偈頌:71、如予滿油器,持劍立於旁,彼畏溢遭殺;持戒應如此。

  在還未解釋這個偈頌前,這個偈頌最主要出自於過去的一個公案。公案的主角是世尊的大弟子迦達雅那,這位弟子他專修正知、正念,而且他平常時常到沒有人煙的地方,去為當地的人宣說正法。有一次,他來到了一個國家,由於他是世尊的大弟子,所以當地的國王他們準備得非常周全,派出很多的軍隊以及隨從來保護他。而這時,當國王見到這位聖者的時候,他問這位聖者說:「您覺得我們準備得如何?」這位聖者回答他說:「我根本沒有看到你們準備了什麼?」這時國王聽到非常訝異,他覺得說:「我都已經準備了這麼多的人力來保護你,你怎麼都沒有看到呢?難道你是在說謊嗎?」這時聖者就回答他:「我並沒有說謊,因為我無時無刻都專注在我內心的善法上,我絲毫不會讓我的心中生起一絲的散亂,因為如果生起了散亂,接下來就會有各種的煩惱產生,所以為了避免煩惱生起,我會盡可能讓我的心不要散亂;所以對於外境發生了什麼事情,我是沒有察覺的。」

然後接下來他又對國王說:「如果你不相信的話,你可以試驗看看。如果你想要處罰一個犯人,你可以拿一個容器交到他的手上,並且裡面盛滿白芥子油,而且讓這個人走在濕滑的路上,並且派人站在他的兩旁,手持利劍威脅他說:『如果你在走的過程中,容器裡面的白芥子油要是滴出一滴的話,我就把你殺死。』你看看這個人他會不會保持專注?」結果後來國王的確做了這個實驗,而且那位犯人也沒有將容器裡的白芥子油灑出一滴。事後,聖者就對國王說:「我內心的狀態就像這個犯人一樣,我的心完全專注在善法上,透由正念以及正知的力量,讓我的心處在不散亂、不放逸的狀態下,因為要是我的心散亂的話,我將來就會被地獄的苦所折磨。」所以提到了這個偈頌。

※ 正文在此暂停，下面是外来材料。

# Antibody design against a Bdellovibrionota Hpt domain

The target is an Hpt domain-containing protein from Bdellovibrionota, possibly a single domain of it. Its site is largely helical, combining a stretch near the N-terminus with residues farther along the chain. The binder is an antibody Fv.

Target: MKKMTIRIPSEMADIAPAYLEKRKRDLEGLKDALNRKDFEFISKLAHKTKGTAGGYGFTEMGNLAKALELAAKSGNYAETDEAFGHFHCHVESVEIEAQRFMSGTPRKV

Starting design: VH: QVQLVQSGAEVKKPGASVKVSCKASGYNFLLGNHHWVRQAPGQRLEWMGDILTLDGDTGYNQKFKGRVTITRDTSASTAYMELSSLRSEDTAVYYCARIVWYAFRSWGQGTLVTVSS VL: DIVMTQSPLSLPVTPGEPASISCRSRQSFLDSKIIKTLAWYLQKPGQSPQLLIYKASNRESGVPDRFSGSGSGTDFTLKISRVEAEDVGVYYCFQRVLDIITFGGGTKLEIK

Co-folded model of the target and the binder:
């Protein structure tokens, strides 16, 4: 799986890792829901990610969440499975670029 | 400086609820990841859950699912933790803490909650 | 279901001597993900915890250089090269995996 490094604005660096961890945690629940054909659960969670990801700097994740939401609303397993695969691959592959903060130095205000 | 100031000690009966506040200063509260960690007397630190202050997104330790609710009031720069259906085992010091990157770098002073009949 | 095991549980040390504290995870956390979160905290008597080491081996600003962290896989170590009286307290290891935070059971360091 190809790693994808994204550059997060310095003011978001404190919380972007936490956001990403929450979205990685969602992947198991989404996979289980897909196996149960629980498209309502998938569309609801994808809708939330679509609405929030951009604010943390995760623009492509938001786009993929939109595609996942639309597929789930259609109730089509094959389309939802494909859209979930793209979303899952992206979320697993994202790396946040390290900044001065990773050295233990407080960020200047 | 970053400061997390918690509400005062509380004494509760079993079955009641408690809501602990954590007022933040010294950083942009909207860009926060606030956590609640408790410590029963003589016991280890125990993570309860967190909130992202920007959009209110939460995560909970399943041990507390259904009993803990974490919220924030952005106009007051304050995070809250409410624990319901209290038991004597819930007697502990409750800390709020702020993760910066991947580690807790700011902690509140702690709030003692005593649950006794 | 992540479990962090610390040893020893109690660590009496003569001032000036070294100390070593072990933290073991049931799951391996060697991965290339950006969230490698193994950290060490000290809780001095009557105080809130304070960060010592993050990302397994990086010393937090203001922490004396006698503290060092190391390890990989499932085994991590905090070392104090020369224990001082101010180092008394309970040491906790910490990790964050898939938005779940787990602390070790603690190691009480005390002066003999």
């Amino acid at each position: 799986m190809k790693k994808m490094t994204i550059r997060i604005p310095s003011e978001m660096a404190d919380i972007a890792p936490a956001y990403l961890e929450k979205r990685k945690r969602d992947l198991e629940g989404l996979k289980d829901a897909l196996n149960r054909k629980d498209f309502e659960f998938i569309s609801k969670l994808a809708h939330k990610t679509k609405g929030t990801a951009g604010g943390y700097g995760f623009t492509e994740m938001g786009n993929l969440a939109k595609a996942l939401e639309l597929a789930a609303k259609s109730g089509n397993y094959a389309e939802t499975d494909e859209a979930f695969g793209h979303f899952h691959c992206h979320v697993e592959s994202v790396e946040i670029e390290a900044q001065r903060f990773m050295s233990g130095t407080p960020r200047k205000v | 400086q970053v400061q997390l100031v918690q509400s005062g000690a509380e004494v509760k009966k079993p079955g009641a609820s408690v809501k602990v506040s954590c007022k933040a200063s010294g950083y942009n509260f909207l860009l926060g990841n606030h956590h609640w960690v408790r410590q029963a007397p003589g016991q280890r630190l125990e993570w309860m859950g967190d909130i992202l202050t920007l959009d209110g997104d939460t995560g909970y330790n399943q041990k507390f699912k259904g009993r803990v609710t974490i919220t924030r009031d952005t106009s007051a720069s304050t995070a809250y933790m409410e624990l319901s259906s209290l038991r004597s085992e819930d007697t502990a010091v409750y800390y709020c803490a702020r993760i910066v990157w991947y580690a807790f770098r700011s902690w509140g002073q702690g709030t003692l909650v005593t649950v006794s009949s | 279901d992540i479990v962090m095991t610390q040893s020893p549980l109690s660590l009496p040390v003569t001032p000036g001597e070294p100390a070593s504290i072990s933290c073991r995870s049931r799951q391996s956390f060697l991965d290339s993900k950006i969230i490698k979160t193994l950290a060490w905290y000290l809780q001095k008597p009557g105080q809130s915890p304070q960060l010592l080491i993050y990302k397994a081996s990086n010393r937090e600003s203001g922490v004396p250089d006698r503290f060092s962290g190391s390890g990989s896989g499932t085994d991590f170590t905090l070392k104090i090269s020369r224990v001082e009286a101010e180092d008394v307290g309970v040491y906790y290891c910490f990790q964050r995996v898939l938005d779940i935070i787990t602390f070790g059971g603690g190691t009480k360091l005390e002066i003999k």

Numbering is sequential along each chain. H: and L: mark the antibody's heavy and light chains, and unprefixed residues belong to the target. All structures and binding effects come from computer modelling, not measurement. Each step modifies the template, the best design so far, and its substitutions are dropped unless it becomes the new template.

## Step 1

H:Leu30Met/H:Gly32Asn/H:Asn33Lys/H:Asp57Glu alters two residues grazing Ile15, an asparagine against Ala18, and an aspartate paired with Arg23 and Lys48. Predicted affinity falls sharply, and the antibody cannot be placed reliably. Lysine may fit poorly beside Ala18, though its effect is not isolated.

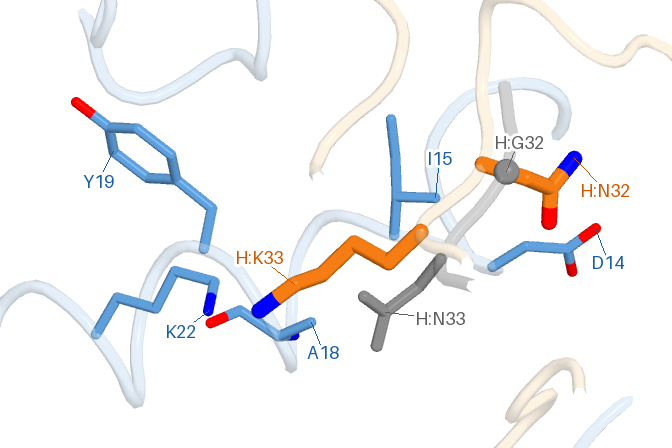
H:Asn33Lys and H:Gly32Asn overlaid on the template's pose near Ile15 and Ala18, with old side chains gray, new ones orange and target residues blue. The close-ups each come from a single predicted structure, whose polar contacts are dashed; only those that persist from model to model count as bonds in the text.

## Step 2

釋文,猶有人皿,器內盛滿白芥子,令其步行濕滑道上,手立於旁,如果國王派人給那位犯人一個容器,並且在容器中盛滿白芥子油,命令犯人步行在濕滑的道路上,並且派人「手持利劍站立於旁」,脅迫若一滴隨即殺之,威脅犯人說,如果器皿中的白芥子油滴出一滴,我馬上把你殺掉,彼人畏害,故謹慎行,這時犯人因為內心恐懼會遭到國王的殺害,所以他在步行的時候會特別謹慎小心;持戒菩薩亦應如此策勵,一位持守菩薩戒的菩薩,也應該用相同的方式來策勵自己,以正念知持守菩提心等對治。在修持菩薩行的當下,必須藉由正念以及正知來持守菩提心。

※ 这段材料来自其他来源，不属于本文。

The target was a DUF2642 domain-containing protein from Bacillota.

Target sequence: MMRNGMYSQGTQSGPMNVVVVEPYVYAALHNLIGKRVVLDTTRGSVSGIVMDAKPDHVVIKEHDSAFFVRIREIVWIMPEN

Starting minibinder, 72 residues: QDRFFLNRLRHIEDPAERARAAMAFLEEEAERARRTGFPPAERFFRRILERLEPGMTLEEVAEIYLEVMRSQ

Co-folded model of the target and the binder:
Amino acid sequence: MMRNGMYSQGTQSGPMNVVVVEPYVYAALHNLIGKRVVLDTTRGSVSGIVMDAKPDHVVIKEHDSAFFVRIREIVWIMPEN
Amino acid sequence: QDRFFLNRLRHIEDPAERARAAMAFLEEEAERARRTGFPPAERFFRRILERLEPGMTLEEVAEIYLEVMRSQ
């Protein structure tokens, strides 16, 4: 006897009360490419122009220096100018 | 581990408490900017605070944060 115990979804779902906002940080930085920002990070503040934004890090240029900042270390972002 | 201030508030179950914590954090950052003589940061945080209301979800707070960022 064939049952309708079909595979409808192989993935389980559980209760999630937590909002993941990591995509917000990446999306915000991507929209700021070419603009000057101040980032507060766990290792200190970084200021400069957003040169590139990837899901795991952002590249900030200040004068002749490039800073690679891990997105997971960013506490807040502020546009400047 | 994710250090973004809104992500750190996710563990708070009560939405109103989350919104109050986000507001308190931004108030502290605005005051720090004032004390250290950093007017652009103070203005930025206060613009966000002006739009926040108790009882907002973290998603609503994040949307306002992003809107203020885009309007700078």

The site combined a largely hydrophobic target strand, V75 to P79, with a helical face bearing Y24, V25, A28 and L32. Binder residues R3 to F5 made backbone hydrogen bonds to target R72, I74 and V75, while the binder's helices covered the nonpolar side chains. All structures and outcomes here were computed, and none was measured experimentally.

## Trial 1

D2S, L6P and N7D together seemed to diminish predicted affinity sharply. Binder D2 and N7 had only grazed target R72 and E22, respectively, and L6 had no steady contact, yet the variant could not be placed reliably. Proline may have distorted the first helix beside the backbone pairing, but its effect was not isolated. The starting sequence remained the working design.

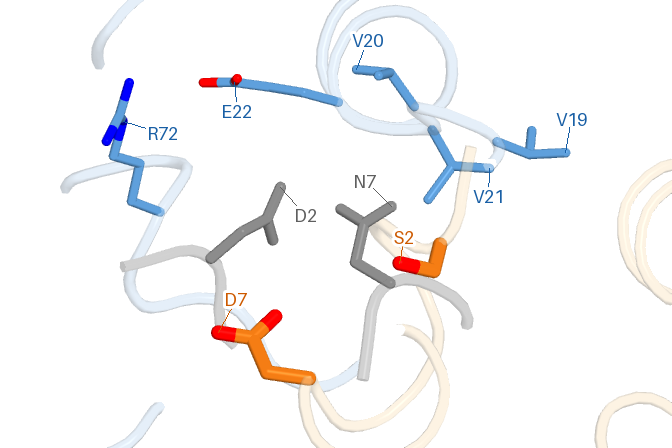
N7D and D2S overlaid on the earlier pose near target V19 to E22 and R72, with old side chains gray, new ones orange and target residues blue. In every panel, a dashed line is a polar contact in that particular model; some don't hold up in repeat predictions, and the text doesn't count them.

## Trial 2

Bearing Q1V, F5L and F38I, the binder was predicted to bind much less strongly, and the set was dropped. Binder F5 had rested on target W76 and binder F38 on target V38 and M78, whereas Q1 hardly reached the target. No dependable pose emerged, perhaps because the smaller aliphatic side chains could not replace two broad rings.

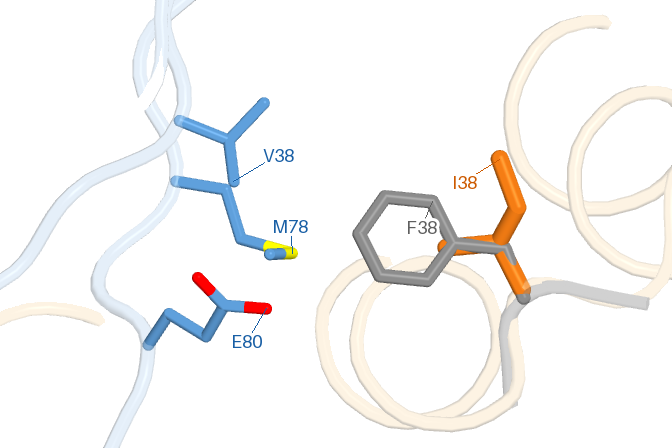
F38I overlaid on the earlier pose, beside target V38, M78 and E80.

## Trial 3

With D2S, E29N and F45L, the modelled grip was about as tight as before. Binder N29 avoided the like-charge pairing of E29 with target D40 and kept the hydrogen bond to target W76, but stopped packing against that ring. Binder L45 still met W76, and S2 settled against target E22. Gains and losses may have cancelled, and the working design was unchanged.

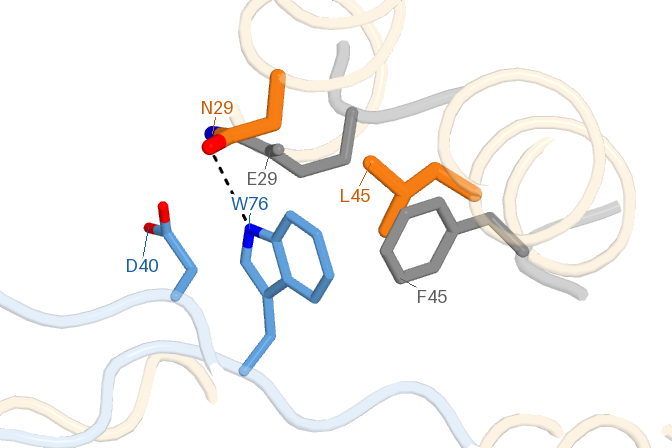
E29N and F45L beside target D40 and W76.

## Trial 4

提到了這一點,平時如果我們的心專注在善法上,讓我們的心保持在不放逸的狀態的話,這時我們對於外境的好壞,這種分辨的能力就會降低,也就是我們心中的分別心,不會像平常這麼的雜亂。提到這一點,過去有幾位代表性的人物,第一位是扎邊祝這位成就者,這位成就者時常在外面為信眾講經說法,但他從來不接受供養。當信眾供養他的時候,他也不認為:「這個供養是屬於我的,而且我要將它帶走。」完全不會有這樣的念頭。所以當講經說法之後,他會馬上離開,而信眾們的供養就會放在他的面前,他從來不覺得這是屬於他的供養。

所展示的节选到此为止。